Chuchu Fan is the recipient of the 2020 ACM Doctoral Dissertation Award for her dissertation, “Formal Methods for Safe Autonomy: Data-Driven Verification, Synthesis, and Applications.” Honorable Mentions go to Henry Corrigan-Gibbs of the Massachusetts Institute of Technology and Ralf Jung of the Max Planck Institute for Software Systems and MIT.
Fan’s dissertation makes foundational contributions to verification of embedded and cyber-physical systems, and demonstrates applicability of the developed verification technologies in industrial-scale systems. Her dissertation also advances the theory for sensitivity analysis and symbolic reachability; develops verification algorithms and software tools (DryVR, Realsyn); and demonstrates applications in industrial-scale autonomous systems.
Key contributions of her dissertation include the first data-driven algorithms for bounded verification of nonlinear hybrid systems using sensitivity analysis. A groundbreaking demonstration of this work on an industrial-scale problem showed that verification can scale. Her sensitivity analysis technique was patented, and a startup based at the University of Illinois at Urbana-Champaign has been formed to commercialize this approach.

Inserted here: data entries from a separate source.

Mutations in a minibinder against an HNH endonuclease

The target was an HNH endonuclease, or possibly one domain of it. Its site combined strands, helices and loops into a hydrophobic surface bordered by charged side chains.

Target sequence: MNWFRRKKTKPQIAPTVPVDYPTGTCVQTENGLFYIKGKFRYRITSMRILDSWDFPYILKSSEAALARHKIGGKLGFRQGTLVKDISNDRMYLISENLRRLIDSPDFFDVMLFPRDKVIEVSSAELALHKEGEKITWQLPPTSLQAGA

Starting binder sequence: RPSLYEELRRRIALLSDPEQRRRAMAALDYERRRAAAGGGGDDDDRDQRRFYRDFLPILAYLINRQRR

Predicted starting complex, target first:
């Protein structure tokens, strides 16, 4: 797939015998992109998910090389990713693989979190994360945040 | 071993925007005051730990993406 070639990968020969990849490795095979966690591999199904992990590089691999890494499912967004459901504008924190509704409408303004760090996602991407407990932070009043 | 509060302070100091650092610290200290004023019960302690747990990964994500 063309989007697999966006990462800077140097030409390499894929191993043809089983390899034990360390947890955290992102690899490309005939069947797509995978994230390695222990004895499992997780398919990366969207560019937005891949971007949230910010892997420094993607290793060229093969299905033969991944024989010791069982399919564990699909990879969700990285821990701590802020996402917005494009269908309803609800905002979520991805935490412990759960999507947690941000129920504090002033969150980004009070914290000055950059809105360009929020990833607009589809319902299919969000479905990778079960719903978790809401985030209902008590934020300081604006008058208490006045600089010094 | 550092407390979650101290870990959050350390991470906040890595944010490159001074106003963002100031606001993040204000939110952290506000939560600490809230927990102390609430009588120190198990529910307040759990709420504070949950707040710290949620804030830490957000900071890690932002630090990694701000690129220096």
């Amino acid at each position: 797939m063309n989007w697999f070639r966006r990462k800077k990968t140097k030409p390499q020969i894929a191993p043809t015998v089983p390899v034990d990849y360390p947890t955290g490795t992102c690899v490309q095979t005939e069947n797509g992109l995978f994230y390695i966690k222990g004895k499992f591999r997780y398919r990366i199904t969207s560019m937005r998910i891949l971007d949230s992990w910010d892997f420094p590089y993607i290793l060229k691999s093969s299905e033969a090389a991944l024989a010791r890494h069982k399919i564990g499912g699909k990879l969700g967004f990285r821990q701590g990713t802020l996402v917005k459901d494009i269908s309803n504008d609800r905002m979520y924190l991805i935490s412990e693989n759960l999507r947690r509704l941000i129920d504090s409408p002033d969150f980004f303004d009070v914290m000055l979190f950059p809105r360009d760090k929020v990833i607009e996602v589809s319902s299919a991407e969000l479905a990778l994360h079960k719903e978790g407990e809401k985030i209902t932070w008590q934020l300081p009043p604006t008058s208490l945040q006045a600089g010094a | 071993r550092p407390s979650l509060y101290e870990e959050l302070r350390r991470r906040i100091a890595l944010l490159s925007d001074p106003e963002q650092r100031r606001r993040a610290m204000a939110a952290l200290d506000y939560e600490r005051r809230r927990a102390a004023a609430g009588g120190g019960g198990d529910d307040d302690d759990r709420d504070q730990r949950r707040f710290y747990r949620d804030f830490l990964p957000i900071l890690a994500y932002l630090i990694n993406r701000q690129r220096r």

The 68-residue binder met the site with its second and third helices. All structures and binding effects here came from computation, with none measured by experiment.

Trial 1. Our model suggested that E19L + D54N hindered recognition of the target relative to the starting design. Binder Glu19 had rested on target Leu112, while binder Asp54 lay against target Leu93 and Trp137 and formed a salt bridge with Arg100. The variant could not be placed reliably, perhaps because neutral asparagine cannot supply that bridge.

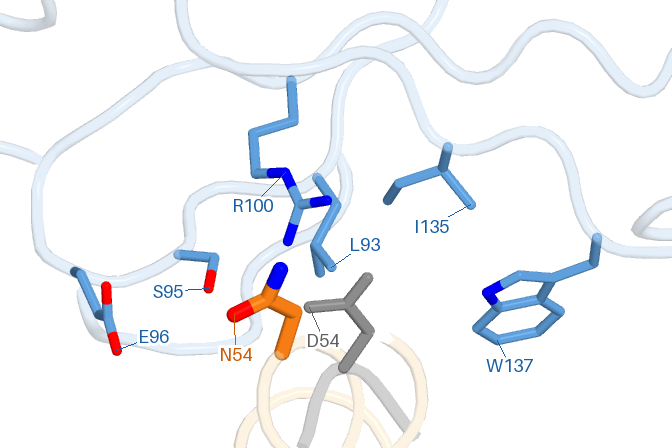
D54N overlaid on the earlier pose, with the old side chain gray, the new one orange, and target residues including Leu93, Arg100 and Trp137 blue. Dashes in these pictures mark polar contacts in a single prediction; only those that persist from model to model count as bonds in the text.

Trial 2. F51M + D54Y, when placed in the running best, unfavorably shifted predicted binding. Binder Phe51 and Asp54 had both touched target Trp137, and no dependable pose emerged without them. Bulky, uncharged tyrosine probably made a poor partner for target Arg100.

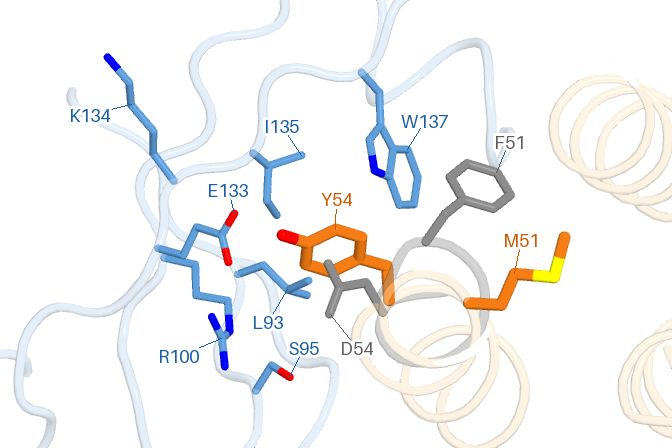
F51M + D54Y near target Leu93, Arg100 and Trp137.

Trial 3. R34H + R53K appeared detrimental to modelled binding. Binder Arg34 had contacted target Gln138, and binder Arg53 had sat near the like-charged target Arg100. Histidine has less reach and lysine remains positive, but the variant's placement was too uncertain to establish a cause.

Fan also developed the first verification algorithm for “black box” systems with incomplete models combining probably approximately correct (PAC) learning with simulation relations and fixed point analyses. DryVR, a tool that resulted from this work, has been applied to dozens of systems, including advanced driver assist systems, neural network-based controllers, distributed robotics, and medical devices.
Additionally, Fan’s algorithms for synthesizing controllers for nonlinear vehicle model systems have been demonstrated to be broadly applicable. The RealSyn approach presented in the dissertation outperforms existing tools and is paving the way for new real-time motion planning algorithms for autonomous vehicles.
Fan is the Wilson Assistant Professor of Aeronautics and Astronautics at the Massachusetts Institute of Technology, where she leads the Reliable Autonomous Systems Lab. Her group uses rigorous mathematics including formal methods, machine learning, and control theory for the design, analysis, and verification of safe autonomous systems. Fan received a BA in Automation from Tsinghua University. She earned her PhD in Electrical and Computer Engineering from the University of Illinois at Urbana-Champaign.